I frequently make a big batch on a Sunday for the week ahead, as it is a great addition to porridge or muesli. Or simply eat with a large dollop of gut friendly authentic Greek yoghurt and homemade granola for a nutritious breakfast. Top with ground flaxseed to further support your digestive health (click here to see why). In a smaller quantity this combo of stewed apple, yoghurt and ground flax would make a great snack. Click here for my favourite shop bought granola that is widely available in most UK supermarkets.

You can also freeze, defrosting in the winter when we crave something warm, sweet and nourishing.

Do I need to add additional ingredients?

No, but adding these extra ingredients boosts the nutritional power of this recipe. Cinnamon for example has anti-inflammatory properties and helps balance the blood sugar spike. Ginger on the other hand is believed to soothe the digestive system and may support bloating.

Can I cook in an Instant Pot pressure cooker?

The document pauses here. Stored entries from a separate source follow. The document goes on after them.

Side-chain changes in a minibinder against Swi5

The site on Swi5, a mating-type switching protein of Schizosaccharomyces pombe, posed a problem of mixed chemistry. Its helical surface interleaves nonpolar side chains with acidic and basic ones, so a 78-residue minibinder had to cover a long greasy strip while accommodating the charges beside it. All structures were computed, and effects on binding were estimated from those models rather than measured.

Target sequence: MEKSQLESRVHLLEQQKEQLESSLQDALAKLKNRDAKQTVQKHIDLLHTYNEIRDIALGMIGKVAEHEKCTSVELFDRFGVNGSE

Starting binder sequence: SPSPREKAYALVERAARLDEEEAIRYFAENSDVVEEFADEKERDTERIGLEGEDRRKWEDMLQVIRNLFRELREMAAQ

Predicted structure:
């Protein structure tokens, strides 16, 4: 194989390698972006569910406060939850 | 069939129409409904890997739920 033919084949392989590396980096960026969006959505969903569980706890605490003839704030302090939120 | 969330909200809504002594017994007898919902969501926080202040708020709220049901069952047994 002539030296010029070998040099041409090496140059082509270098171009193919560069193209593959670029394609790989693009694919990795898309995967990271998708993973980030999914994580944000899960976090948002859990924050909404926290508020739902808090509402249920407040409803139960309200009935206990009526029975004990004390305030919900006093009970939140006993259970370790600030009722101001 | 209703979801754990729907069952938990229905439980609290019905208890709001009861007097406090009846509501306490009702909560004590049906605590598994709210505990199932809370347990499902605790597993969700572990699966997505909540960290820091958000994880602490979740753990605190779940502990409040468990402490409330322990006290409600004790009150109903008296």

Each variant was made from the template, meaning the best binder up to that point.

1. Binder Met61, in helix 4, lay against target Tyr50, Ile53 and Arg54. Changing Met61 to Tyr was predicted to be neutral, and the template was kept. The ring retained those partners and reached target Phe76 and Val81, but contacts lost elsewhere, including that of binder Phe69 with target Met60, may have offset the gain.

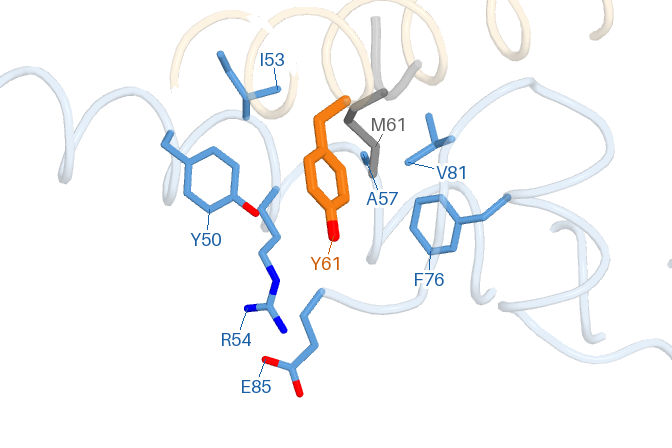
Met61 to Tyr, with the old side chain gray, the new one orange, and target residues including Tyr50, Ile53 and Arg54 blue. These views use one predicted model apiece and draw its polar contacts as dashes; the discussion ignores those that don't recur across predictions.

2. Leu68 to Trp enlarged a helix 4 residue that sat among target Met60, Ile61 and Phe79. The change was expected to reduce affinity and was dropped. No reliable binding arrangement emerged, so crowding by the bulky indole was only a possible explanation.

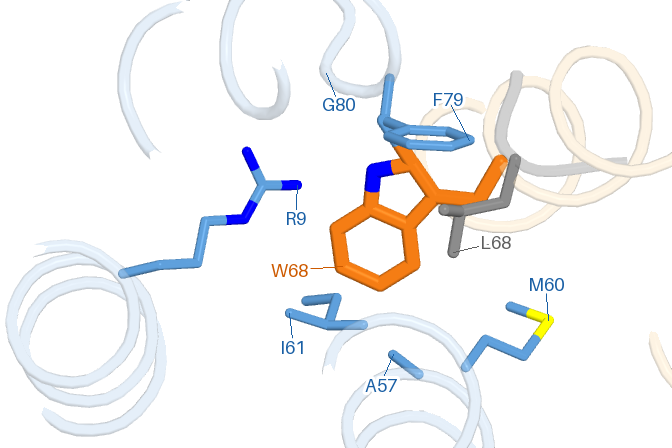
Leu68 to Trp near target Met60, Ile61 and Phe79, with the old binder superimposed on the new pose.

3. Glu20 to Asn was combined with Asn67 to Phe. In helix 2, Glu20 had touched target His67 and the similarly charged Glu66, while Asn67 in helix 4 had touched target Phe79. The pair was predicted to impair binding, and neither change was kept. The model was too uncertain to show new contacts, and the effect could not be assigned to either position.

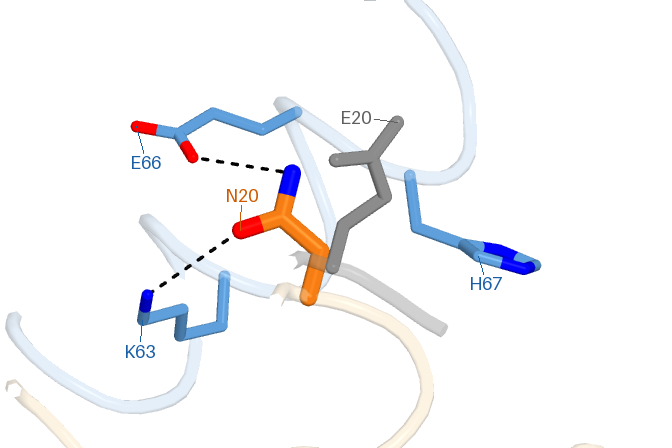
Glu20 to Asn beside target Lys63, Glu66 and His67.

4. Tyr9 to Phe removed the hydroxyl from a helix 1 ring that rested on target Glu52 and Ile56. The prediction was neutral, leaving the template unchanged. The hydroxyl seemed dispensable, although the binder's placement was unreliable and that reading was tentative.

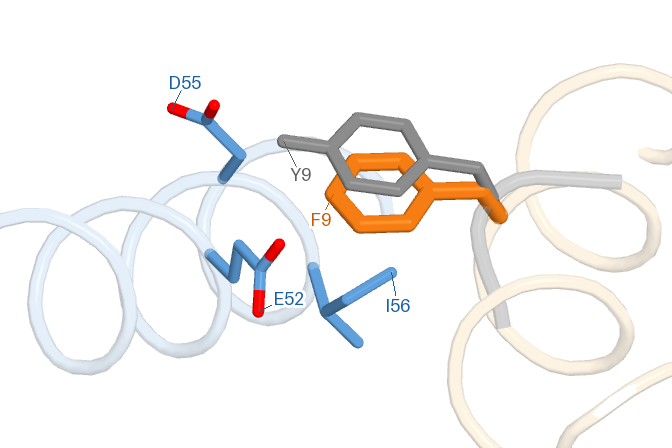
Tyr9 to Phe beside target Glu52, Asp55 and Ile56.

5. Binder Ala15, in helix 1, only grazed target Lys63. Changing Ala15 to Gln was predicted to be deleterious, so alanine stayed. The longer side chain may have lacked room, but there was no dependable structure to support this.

Absolutely, this is actually my preferred method, as it is so quick and easy and you don’t need to stir! For 8 apples I add 8 tablespoons of water and additional ingredients in the recipe below. Instead of the saucepan just place everything in your Instant Pot and secure the lid, setting to high pressure for 5 minutes. At the end of cooking use the quick pressure release method.

Instant Pot stewed apples

Spiced stewed apple ingredients:

  • 5-10 apples (preferably organic) depending on how big a batch you want to make
  • Large splash of water
  • 2 tsp cinnamon
  • 2 thumb sized pieces of finely grated ginger
  • 1 star anise

Method:

  1. Core the apples and chop into small evenly sized pieces (ideally leaving the skin on)
  2. Add to a large sauce pan along with the cinnamon, ginger, star anise and a large splash of water
  3. Simmer over a low-medium heat with the lid on for 15-25 minutes.
  4. Keep an eye on the pan, stirring occasionally and adding extra water if it becomes too dry to prevent burning.
  5. Cook until the apples are soft and have broken down. If you need to reduce any liquid remove the lid and cook for a further 5 minutes.
  6. Enjoy hot or cold and serve with your choice of toppings.

They should last in the fridge for 5 days or freeze in handy portions when you’re short of time.